What is needed: Pictures appear among the records below and must be omitted. Repeat exactly the lines from the line with "Predicted binding is about unchanged, and" to the line with "Ser54 to Tyr, with", both included.

Extracted records:
*-*-*

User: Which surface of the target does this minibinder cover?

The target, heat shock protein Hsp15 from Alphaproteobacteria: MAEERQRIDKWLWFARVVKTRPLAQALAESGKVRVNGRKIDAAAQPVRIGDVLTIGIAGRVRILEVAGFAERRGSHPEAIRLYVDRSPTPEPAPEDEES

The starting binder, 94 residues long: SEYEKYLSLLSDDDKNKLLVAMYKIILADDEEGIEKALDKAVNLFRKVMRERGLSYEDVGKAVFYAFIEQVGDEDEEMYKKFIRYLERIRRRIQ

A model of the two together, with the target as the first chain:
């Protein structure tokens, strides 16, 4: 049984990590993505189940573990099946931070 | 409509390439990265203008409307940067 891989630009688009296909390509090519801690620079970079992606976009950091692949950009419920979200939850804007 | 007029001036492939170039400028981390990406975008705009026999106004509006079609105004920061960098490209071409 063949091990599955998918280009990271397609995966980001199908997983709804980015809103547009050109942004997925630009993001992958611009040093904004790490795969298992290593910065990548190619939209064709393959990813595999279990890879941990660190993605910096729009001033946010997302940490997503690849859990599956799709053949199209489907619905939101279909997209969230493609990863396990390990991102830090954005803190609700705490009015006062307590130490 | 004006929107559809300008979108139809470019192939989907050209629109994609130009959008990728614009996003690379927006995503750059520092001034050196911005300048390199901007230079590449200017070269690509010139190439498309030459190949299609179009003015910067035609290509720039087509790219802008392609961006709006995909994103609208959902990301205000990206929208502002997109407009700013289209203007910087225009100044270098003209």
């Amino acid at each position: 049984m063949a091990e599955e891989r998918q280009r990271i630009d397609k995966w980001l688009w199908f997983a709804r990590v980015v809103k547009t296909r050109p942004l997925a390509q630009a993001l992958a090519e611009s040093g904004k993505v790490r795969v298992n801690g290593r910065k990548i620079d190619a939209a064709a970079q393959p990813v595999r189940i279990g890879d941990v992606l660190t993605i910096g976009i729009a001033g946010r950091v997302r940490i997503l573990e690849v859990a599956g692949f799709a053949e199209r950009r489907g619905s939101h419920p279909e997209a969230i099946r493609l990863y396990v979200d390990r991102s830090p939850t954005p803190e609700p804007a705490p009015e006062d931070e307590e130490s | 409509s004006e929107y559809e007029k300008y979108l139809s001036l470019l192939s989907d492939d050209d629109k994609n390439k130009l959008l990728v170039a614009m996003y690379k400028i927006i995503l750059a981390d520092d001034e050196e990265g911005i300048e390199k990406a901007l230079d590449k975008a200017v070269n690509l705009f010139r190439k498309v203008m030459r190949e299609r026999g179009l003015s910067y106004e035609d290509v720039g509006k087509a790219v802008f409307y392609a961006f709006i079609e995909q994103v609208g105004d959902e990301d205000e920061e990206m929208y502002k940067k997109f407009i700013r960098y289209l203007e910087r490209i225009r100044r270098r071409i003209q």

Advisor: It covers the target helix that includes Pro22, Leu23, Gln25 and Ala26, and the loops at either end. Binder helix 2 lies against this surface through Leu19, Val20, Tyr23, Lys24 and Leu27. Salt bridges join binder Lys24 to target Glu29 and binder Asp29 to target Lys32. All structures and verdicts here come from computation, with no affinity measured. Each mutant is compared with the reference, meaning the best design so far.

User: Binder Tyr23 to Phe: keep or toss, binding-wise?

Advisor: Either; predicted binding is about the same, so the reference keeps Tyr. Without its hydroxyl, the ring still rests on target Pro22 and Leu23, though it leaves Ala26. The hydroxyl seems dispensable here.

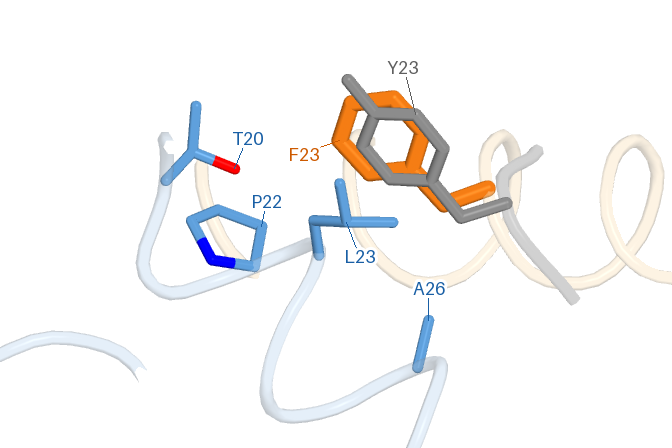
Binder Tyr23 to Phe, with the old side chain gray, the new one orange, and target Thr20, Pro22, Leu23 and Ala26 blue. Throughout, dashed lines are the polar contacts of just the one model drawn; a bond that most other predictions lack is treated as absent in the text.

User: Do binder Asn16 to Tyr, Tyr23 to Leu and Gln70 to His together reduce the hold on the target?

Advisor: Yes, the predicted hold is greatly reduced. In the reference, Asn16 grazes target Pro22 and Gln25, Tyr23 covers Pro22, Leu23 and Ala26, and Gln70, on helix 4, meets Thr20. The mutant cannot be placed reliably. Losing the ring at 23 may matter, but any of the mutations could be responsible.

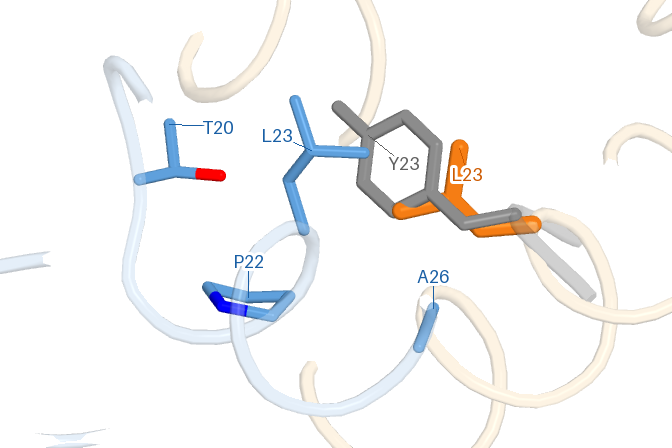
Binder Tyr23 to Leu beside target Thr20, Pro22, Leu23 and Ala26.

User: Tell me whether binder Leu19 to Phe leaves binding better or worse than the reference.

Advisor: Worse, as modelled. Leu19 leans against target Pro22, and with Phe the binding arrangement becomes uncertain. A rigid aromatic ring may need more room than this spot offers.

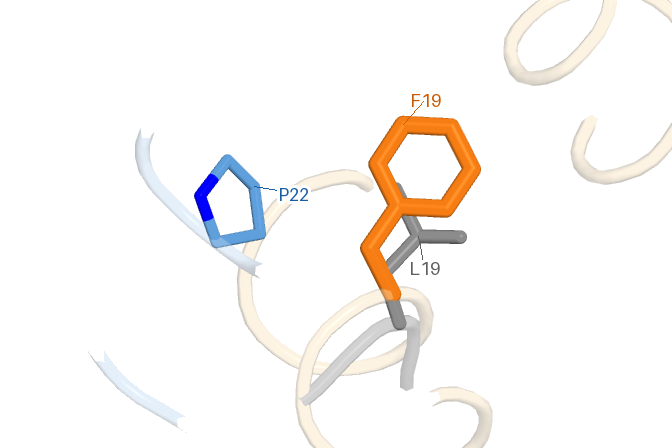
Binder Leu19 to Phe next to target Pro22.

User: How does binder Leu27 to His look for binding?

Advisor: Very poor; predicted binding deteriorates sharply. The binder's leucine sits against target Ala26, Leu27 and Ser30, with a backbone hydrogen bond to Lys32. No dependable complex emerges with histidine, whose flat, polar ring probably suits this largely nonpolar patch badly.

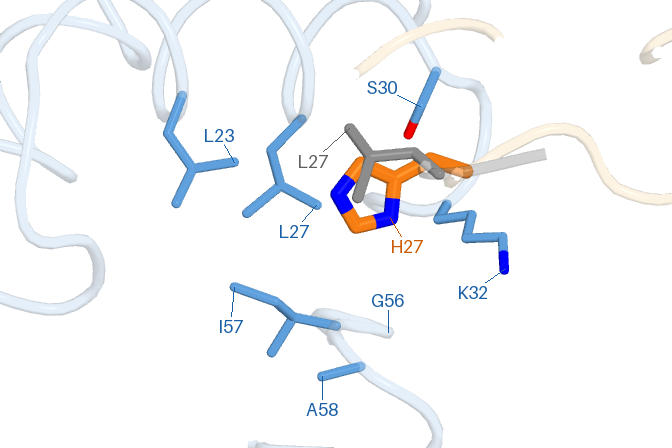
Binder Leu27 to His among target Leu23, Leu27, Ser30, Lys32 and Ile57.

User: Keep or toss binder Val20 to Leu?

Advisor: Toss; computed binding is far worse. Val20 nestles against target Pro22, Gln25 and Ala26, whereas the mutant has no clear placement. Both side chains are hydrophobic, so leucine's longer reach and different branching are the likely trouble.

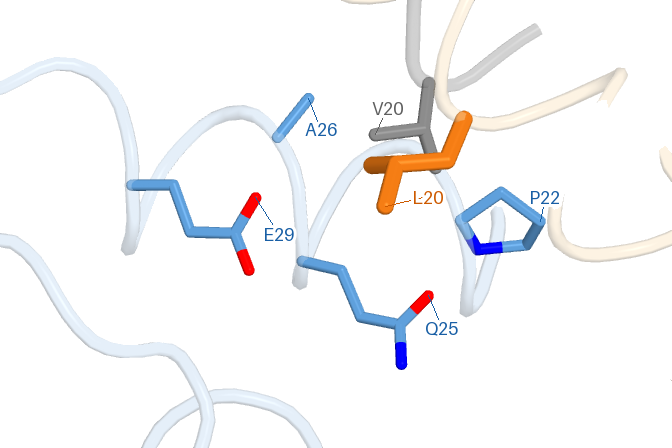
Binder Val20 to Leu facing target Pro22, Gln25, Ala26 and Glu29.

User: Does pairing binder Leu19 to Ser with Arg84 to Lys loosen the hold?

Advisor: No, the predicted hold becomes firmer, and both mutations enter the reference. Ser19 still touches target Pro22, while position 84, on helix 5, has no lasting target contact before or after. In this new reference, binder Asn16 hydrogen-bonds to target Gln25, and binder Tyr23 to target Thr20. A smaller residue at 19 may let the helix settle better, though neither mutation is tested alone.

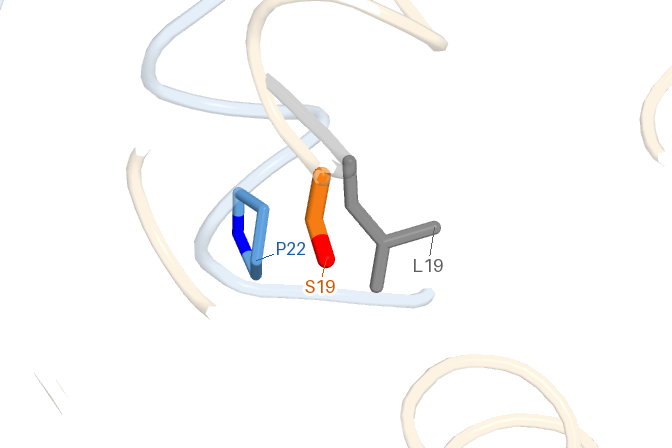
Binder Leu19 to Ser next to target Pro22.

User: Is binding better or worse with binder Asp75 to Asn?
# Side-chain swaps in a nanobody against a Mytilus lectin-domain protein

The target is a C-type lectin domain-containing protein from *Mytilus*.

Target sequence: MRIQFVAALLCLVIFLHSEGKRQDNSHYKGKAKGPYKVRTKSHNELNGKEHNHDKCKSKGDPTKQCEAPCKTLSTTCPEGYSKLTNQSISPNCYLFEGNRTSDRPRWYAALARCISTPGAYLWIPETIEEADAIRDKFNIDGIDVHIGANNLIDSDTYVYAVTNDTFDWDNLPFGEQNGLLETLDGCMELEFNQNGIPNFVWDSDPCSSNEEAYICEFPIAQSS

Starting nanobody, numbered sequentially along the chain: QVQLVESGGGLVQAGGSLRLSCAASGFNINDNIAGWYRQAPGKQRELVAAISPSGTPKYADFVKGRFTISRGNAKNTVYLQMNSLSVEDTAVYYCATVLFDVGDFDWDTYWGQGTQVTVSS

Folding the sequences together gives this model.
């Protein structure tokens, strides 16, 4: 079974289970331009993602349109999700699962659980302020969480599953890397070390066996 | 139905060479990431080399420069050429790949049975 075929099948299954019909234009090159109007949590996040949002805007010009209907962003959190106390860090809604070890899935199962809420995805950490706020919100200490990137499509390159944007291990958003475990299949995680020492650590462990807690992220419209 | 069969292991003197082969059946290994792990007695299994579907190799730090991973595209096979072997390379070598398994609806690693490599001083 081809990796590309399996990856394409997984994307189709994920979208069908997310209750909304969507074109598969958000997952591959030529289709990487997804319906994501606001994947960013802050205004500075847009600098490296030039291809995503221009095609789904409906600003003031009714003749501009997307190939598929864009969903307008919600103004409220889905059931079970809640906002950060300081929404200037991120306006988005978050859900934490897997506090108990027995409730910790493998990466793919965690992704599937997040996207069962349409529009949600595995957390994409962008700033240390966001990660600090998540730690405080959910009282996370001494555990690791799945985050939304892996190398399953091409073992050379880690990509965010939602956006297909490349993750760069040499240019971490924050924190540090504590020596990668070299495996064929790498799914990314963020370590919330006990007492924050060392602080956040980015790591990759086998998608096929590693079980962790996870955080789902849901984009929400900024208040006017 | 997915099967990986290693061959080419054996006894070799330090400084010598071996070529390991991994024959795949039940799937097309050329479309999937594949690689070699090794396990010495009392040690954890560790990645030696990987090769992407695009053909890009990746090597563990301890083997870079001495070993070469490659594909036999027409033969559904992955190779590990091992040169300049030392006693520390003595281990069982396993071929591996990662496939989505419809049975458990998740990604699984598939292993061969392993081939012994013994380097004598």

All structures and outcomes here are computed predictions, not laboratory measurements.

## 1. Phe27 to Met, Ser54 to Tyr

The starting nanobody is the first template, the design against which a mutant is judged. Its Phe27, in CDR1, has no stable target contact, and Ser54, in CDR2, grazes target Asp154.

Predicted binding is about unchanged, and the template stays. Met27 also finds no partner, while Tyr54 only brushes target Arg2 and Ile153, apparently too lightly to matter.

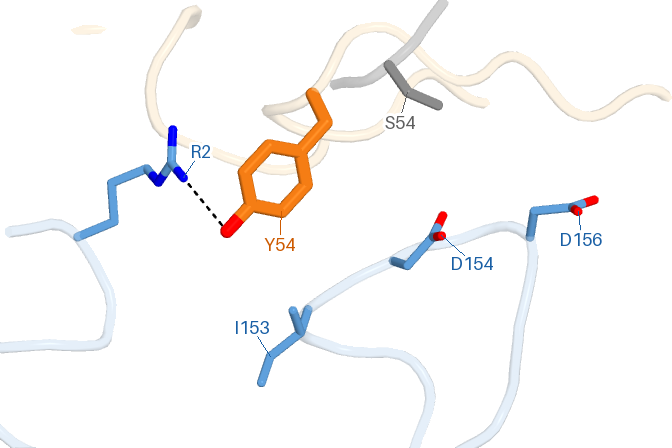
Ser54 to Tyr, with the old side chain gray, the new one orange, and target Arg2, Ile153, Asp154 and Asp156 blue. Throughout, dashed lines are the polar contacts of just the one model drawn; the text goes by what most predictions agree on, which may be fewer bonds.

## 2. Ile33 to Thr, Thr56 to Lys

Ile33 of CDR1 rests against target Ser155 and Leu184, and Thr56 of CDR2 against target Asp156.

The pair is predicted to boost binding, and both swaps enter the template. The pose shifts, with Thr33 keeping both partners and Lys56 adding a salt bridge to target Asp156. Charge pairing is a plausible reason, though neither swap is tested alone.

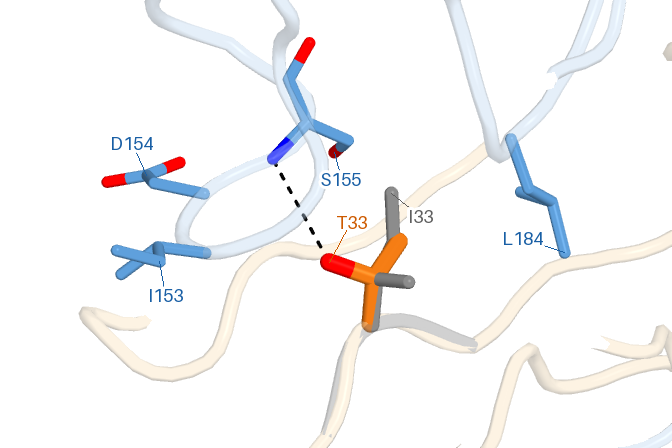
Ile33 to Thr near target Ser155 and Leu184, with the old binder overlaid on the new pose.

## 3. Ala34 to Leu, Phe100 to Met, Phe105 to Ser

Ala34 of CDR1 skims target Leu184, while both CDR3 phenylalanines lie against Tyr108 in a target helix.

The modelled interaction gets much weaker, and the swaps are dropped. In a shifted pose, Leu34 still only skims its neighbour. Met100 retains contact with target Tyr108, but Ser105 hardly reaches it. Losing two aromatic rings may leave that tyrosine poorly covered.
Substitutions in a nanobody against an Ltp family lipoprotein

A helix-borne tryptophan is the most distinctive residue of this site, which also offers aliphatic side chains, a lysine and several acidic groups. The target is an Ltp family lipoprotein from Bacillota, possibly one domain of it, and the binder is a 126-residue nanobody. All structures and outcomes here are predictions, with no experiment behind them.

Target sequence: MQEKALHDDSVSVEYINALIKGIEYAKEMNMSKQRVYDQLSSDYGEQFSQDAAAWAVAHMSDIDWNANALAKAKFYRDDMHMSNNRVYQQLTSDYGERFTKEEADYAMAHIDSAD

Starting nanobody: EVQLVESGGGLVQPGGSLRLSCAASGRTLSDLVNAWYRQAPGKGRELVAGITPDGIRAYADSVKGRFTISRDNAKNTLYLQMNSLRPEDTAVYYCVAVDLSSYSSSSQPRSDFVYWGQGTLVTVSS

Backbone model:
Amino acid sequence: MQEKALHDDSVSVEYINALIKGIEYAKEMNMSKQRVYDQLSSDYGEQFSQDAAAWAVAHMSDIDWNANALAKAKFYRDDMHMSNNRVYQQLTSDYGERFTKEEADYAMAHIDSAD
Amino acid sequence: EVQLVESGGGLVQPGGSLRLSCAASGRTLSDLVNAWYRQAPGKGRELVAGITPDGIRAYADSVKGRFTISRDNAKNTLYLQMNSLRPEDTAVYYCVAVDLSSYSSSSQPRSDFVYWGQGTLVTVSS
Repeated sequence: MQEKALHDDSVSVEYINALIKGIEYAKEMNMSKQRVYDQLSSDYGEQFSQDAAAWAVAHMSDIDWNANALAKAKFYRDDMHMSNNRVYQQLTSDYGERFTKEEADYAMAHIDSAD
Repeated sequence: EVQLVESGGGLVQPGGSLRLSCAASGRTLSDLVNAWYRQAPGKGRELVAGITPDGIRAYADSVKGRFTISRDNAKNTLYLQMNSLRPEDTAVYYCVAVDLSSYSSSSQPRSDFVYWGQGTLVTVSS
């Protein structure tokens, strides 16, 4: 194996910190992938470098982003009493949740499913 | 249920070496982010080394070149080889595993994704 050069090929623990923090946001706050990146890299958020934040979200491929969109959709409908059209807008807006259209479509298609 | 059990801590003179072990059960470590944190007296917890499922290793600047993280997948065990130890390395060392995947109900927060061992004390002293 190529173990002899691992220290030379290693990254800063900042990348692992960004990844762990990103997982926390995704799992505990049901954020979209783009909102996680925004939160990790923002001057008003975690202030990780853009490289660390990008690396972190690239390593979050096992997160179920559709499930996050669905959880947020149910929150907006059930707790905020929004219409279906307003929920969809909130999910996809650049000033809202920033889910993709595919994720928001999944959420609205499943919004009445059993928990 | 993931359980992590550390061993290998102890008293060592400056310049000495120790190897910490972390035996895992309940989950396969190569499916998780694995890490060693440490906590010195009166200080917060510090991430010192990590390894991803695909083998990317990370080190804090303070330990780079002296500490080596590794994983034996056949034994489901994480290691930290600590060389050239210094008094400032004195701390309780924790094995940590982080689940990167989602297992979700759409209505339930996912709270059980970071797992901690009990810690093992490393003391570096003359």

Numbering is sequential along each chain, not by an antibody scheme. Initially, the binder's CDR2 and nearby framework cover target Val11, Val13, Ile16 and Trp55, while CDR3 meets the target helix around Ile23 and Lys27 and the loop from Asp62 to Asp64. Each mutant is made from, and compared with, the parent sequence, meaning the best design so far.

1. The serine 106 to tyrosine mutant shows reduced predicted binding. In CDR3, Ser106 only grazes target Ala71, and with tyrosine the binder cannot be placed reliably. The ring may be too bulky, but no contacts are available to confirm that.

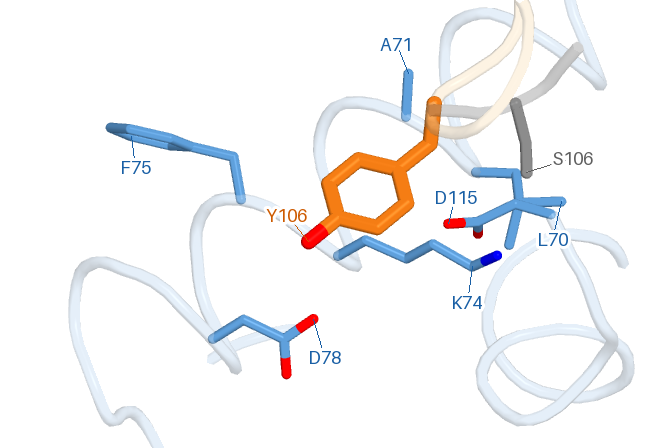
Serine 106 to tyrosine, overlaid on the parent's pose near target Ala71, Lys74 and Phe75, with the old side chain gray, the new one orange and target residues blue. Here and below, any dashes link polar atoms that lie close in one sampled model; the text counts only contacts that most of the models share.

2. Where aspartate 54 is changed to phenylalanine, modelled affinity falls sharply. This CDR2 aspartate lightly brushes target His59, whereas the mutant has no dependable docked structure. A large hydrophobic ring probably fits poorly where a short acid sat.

*-*-*

Response to this task:
Predicted binding is about unchanged, and the template stays. Met27 also finds no partner, while Tyr54 only brushes target Arg2 and Ile153, apparently too lightly to matter.

Ser54 to Tyr, with the old side chain gray, the new one orange, and target Arg2, Ile153, Asp154 and Asp156 blue. Throughout, dashed lines are the polar contacts of just the one model drawn; the text goes by what most predictions agree on, which may be fewer bonds.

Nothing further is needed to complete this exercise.